= Human trafficking in Kiribati =

Kiribati ratified the 2000 UN TIP Protocol in September 2005.

In 2010 Kiribati was a source country for girls subjected to trafficking, specifically commercial sexual exploitation. Crew members on Korean and perhaps other foreign fishing vessels in Kiribati or in its territorial waters exploited prostituted children aboard their ships. Some girls were also forced into prostitution in bars frequented by crew members. Local I-Kiribati, sometimes family members but also taxi drivers and owners of small boats, knowingly facilitated trafficking by transporting underage girls to the boats for the purposes of prostitution. The girls generally received cash, food, or goods in exchange for sexual services.

In 2010 the Government of Kiribati did not fully comply with the minimum standards for the elimination of trafficking; however, it made significant efforts to do so. Despite these efforts, the government has not proactively identified victims, investigated or prosecuted suspected trafficking offenders, or educated the public on the dangers of human trafficking; therefore, Kiribati was placed on Tier 2 Watch List. While the government acknowledged that the prostitution of girls was a problem in Kiribati, it took no steps to protect victims of sex trafficking, investigate and prosecute foreign crewmen for the commercial sexual exploitation of children within its territory, proactively identify child victims of sex trafficking, or educate the public about the dangers of trafficking.

The U.S. State Department's Office to Monitor and Combat Trafficking in Persons placed the country in "Tier 2" in 2014.
In 2023, the Organised Crime Index noted increasing levels of the crime in Kiribati.

==Prosecution (2010)==
The Government of Kiribati made no discernible law enforcement efforts to combat human trafficking during the reporting period. No trafficking offenders were investigated, arrested, prosecuted, or convicted in the past year, although information about particular victims in trafficking situations was available. Kiribati's 2005 comprehensive anti-trafficking legislation criminalizes all forms of trafficking, but does not include specific definitions of trafficking for labor or sexual exploitation. The law prescribes sufficiently stringent punishments of up to 15 years’ imprisonment, which are commensurate with penalties prescribed for other serious crimes, such as rape. The 2005 law also provides protection and rights for victims of trafficking.
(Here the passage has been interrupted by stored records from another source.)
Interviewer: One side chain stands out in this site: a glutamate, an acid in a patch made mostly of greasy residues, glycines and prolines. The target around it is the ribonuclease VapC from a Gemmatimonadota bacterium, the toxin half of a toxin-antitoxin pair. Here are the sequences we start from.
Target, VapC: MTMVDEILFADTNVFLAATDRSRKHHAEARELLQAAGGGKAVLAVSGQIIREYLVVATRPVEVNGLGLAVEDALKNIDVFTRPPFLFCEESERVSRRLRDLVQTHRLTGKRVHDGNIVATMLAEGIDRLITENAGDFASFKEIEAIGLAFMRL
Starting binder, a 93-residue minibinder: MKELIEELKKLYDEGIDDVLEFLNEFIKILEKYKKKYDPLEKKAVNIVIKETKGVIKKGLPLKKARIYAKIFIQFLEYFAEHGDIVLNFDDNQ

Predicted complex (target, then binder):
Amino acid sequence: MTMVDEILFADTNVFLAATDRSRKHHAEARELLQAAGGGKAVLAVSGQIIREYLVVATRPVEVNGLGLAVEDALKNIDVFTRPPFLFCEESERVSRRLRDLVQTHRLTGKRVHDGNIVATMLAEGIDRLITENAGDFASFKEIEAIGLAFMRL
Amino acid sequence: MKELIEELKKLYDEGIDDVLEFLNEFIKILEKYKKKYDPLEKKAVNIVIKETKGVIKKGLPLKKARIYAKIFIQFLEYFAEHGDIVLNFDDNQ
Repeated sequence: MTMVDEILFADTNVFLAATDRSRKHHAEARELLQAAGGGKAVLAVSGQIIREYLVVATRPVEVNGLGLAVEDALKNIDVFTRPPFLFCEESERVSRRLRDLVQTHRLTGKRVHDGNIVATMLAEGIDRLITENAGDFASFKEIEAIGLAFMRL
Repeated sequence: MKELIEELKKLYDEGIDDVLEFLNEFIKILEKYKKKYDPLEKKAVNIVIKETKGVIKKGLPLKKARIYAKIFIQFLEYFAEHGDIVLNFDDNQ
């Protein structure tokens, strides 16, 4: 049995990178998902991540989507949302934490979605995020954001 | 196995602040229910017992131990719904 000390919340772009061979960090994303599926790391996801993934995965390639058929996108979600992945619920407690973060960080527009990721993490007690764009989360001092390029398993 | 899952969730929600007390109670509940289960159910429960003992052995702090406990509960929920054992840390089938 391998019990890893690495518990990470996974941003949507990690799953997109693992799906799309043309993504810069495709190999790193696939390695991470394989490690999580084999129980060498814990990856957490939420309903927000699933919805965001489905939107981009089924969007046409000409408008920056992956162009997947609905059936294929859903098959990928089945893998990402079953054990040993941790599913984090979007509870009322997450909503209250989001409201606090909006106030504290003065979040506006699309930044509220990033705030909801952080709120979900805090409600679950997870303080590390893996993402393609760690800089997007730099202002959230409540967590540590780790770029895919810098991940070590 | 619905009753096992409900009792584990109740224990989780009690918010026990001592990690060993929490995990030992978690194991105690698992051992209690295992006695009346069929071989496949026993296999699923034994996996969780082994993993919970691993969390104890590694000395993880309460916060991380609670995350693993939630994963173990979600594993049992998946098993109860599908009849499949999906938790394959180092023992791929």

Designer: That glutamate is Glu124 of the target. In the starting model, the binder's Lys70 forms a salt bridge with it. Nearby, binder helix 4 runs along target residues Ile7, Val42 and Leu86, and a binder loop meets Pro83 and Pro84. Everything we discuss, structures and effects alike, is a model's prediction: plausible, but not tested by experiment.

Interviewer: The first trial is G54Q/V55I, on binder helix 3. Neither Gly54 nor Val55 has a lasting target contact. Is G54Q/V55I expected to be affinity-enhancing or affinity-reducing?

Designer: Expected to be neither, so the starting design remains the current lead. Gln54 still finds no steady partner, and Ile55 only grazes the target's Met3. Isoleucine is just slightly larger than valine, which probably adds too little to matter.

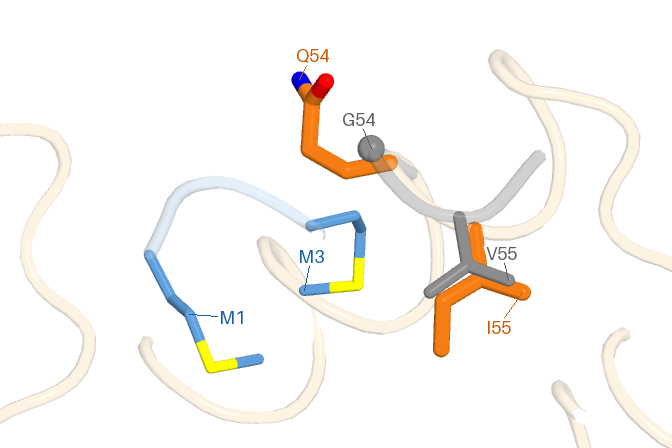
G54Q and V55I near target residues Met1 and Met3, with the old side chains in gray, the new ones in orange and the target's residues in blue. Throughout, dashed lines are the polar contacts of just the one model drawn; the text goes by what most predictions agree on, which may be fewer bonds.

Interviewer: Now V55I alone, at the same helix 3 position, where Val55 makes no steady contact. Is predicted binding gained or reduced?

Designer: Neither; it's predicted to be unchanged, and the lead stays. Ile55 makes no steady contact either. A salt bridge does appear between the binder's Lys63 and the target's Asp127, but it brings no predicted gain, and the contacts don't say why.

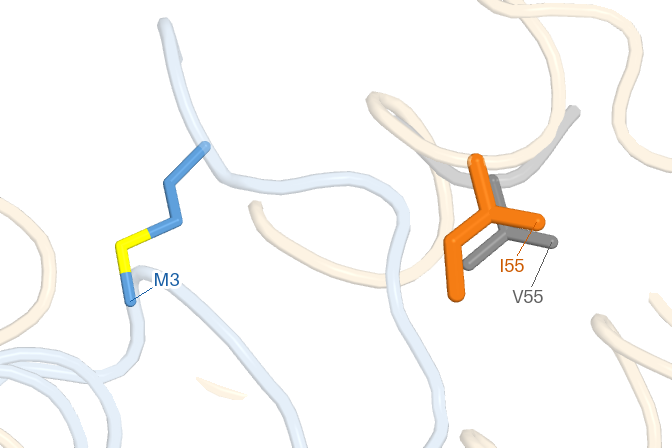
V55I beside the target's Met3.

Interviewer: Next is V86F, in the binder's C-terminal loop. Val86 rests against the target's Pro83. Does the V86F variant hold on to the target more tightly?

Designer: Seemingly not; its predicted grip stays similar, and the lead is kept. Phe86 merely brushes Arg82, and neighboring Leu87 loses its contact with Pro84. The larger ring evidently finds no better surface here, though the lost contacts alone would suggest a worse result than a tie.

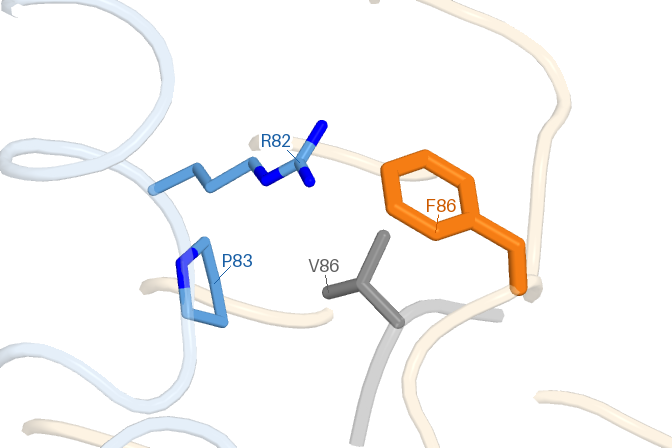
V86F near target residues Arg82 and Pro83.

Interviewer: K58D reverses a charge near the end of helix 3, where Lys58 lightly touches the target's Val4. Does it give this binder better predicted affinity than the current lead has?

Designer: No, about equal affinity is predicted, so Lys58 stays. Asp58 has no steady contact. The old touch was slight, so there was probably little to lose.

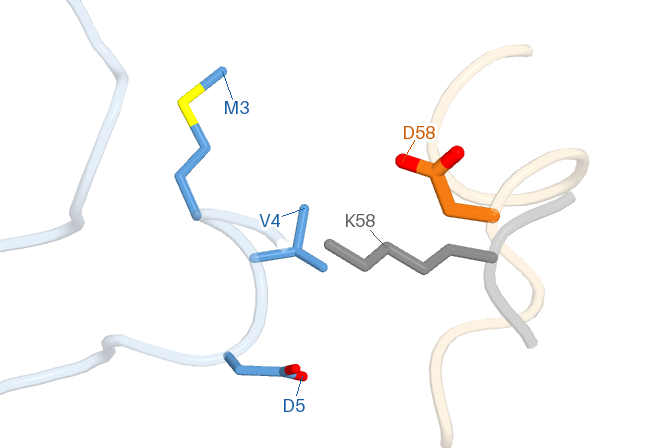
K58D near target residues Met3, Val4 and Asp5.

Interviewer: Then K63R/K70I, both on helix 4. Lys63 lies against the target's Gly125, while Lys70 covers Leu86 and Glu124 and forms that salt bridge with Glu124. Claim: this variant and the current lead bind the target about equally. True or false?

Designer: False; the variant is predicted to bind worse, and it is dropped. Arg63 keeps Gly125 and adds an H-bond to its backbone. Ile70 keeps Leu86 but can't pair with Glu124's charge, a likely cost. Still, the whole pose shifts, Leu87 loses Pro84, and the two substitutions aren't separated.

The lack of a legal definition of sex or labor trafficking which identifies the essential elements of a trafficking crime prevents law enforcement officers from rescuing victims or arresting trafficking offenders on trafficking charges. The government provided no training to law enforcement and court personnel on identifying trafficking victims and prosecuting trafficking offenders. As members of Pacific Island international law enforcement groups, mechanisms exist to allow the country to work in partnership with other governments on trafficking cases, though these have not been used. There is no evidence of officials’ complicity in human trafficking activity.

==Protection (2010)==
The Government of Kiribati did not make discernible progress in ensuring trafficking victims’ access to protective services during the year. Law enforcement and social services personnel do not have a formal system of proactively identifying victims of trafficking among high-risk persons with whom they come in contact; they identified no victims during the reporting period. The government does not have any formal arrangements or mechanisms in place to provide trafficking victims with access to legal, medical, or psychological services, and no plans to develop the capacity to do so. The Kiribati government has not developed or implemented a referral process to transfer victims detained, arrested, or placed in protective custody by law enforcement authorities to institutions that provide short or long-term care. It has a limited capacity to protect victims of trafficking or victims of other crimes, and relies on NGO's and international organizations to provide most victim services. Kiribati does not have victim care facilities specifically to care for trafficking victims. The law in Kiribati generally protects rights of victims of violent crime, which would include victims of trafficking.

==Prevention (2010)==
The government made no discernible efforts to prevent trafficking or raise public awareness of the dangers of trafficking. An inter-agency transnational crime task force made up of law enforcement officials from the police, the Attorney General's office, and the immigration, customs, and finance ministries met monthly and included trafficking in persons as one of its responsibilities. The government did not provide any specialized training for government or law enforcement officials on how to recognize, investigate, and prosecute instances of trafficking. It took no action to reduce the demand for commercial sex acts during the reporting period. There is no evidence that citizens of Kiribati are involved in international sex tourism.